WORK INSTRUCTIONS: Would you return the data below exactly as it stands, with every picture left out?

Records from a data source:
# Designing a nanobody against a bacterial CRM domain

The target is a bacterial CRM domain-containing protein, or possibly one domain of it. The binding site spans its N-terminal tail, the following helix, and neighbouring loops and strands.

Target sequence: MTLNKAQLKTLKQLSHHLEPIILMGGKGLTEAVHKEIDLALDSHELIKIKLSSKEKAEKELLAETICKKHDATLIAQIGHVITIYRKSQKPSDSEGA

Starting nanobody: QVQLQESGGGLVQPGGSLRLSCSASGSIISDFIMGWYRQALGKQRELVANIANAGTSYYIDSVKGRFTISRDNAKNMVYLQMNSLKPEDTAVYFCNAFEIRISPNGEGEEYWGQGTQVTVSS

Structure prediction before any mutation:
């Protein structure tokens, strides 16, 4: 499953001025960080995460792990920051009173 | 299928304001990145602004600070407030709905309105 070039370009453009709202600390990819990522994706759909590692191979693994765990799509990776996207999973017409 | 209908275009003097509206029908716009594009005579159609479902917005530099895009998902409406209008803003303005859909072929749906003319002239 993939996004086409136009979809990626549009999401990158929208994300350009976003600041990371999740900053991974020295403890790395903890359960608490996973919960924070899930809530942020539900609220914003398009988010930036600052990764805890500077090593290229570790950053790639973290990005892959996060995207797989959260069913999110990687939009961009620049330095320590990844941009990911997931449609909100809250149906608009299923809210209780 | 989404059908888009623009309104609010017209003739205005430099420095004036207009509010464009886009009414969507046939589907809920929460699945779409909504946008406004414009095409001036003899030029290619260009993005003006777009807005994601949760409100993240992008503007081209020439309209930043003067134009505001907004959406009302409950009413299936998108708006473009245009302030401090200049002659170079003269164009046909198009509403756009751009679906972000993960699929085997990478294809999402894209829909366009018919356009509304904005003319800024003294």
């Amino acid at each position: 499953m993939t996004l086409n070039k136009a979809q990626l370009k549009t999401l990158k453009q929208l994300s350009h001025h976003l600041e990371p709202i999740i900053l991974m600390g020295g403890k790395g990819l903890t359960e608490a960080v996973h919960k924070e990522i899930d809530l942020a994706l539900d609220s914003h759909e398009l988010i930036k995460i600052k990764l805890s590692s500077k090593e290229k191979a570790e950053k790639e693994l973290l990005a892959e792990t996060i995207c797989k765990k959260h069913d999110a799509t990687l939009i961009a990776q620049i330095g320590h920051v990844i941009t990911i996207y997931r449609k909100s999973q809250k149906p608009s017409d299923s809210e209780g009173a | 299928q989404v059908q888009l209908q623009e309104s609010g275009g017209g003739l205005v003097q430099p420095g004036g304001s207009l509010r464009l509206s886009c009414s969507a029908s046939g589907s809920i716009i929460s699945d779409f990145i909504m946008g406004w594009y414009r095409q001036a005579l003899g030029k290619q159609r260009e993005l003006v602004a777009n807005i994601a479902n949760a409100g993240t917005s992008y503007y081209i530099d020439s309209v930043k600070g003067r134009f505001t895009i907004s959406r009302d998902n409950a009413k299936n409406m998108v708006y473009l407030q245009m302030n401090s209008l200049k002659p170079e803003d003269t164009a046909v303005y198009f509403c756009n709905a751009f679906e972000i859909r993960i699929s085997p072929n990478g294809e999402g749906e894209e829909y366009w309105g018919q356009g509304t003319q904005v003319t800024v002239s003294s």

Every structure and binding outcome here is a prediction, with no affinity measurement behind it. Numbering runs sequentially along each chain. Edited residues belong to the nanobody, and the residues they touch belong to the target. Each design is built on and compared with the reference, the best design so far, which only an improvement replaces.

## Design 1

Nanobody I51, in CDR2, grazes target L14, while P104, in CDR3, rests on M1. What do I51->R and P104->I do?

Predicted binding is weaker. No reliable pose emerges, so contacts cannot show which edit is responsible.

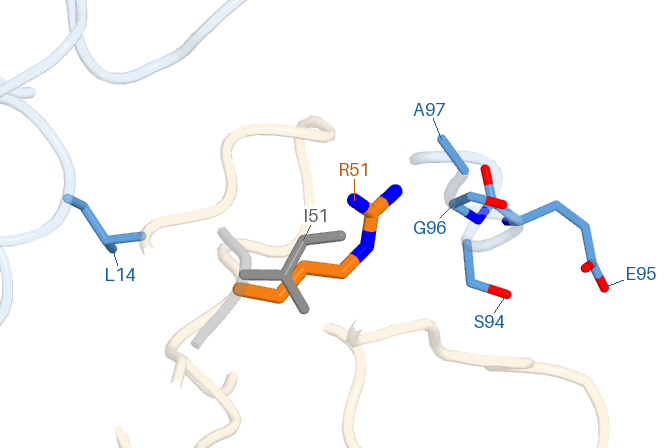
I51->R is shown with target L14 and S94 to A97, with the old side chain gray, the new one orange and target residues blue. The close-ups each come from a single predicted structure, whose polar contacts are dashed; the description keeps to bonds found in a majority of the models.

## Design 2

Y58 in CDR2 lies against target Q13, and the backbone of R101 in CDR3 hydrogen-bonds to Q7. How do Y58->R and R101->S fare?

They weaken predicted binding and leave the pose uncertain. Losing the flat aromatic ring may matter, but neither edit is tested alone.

WRITTEN SOLUTION:
# Designing a nanobody against a bacterial CRM domain

The target is a bacterial CRM domain-containing protein, or possibly one domain of it. The binding site spans its N-terminal tail, the following helix, and neighbouring loops and strands.

Target sequence: MTLNKAQLKTLKQLSHHLEPIILMGGKGLTEAVHKEIDLALDSHELIKIKLSSKEKAEKELLAETICKKHDATLIAQIGHVITIYRKSQKPSDSEGA

Starting nanobody: QVQLQESGGGLVQPGGSLRLSCSASGSIISDFIMGWYRQALGKQRELVANIANAGTSYYIDSVKGRFTISRDNAKNMVYLQMNSLKPEDTAVYFCNAFEIRISPNGEGEEYWGQGTQVTVSS

Structure prediction before any mutation:
């Protein structure tokens, strides 16, 4: 499953001025960080995460792990920051009173 | 299928304001990145602004600070407030709905309105 070039370009453009709202600390990819990522994706759909590692191979693994765990799509990776996207999973017409 | 209908275009003097509206029908716009594009005579159609479902917005530099895009998902409406209008803003303005859909072929749906003319002239 993939996004086409136009979809990626549009999401990158929208994300350009976003600041990371999740900053991974020295403890790395903890359960608490996973919960924070899930809530942020539900609220914003398009988010930036600052990764805890500077090593290229570790950053790639973290990005892959996060995207797989959260069913999110990687939009961009620049330095320590990844941009990911997931449609909100809250149906608009299923809210209780 | 989404059908888009623009309104609010017209003739205005430099420095004036207009509010464009886009009414969507046939589907809920929460699945779409909504946008406004414009095409001036003899030029290619260009993005003006777009807005994601949760409100993240992008503007081209020439309209930043003067134009505001907004959406009302409950009413299936998108708006473009245009302030401090200049002659170079003269164009046909198009509403756009751009679906972000993960699929085997990478294809999402894209829909366009018919356009509304904005003319800024003294």
């Amino acid at each position: 499953m993939t996004l086409n070039k136009a979809q990626l370009k549009t999401l990158k453009q929208l994300s350009h001025h976003l600041e990371p709202i999740i900053l991974m600390g020295g403890k790395g990819l903890t359960e608490a960080v996973h919960k924070e990522i899930d809530l942020a994706l539900d609220s914003h759909e398009l988010i930036k995460i600052k990764l805890s590692s500077k090593e290229k191979a570790e950053k790639e693994l973290l990005a892959e792990t996060i995207c797989k765990k959260h069913d999110a799509t990687l939009i961009a990776q620049i330095g320590h920051v990844i941009t990911i996207y997931r449609k909100s999973q809250k149906p608009s017409d299923s809210e209780g009173a | 299928q989404v059908q888009l209908q623009e309104s609010g275009g017209g003739l205005v003097q430099p420095g004036g304001s207009l509010r464009l509206s886009c009414s969507a029908s046939g589907s809920i716009i929460s699945d779409f990145i909504m946008g406004w594009y414009r095409q001036a005579l003899g030029k290619q159609r260009e993005l003006v602004a777009n807005i994601a479902n949760a409100g993240t917005s992008y503007y081209i530099d020439s309209v930043k600070g003067r134009f505001t895009i907004s959406r009302d998902n409950a009413k299936n409406m998108v708006y473009l407030q245009m302030n401090s209008l200049k002659p170079e803003d003269t164009a046909v303005y198009f509403c756009n709905a751009f679906e972000i859909r993960i699929s085997p072929n990478g294809e999402g749906e894209e829909y366009w309105g018919q356009g509304t003319q904005v003319t800024v002239s003294s």

Every structure and binding outcome here is a prediction, with no affinity measurement behind it. Numbering runs sequentially along each chain. Edited residues belong to the nanobody, and the residues they touch belong to the target. Each design is built on and compared with the reference, the best design so far, which only an improvement replaces.

## Design 1

Nanobody I51, in CDR2, grazes target L14, while P104, in CDR3, rests on M1. What do I51->R and P104->I do?

Predicted binding is weaker. No reliable pose emerges, so contacts cannot show which edit is responsible.

I51->R is shown with target L14 and S94 to A97, with the old side chain gray, the new one orange and target residues blue. The close-ups each come from a single predicted structure, whose polar contacts are dashed; the description keeps to bonds found in a majority of the models.

## Design 2

Y58 in CDR2 lies against target Q13, and the backbone of R101 in CDR3 hydrogen-bonds to Q7. How do Y58->R and R101->S fare?

They weaken predicted binding and leave the pose uncertain. Losing the flat aromatic ring may matter, but neither edit is tested alone.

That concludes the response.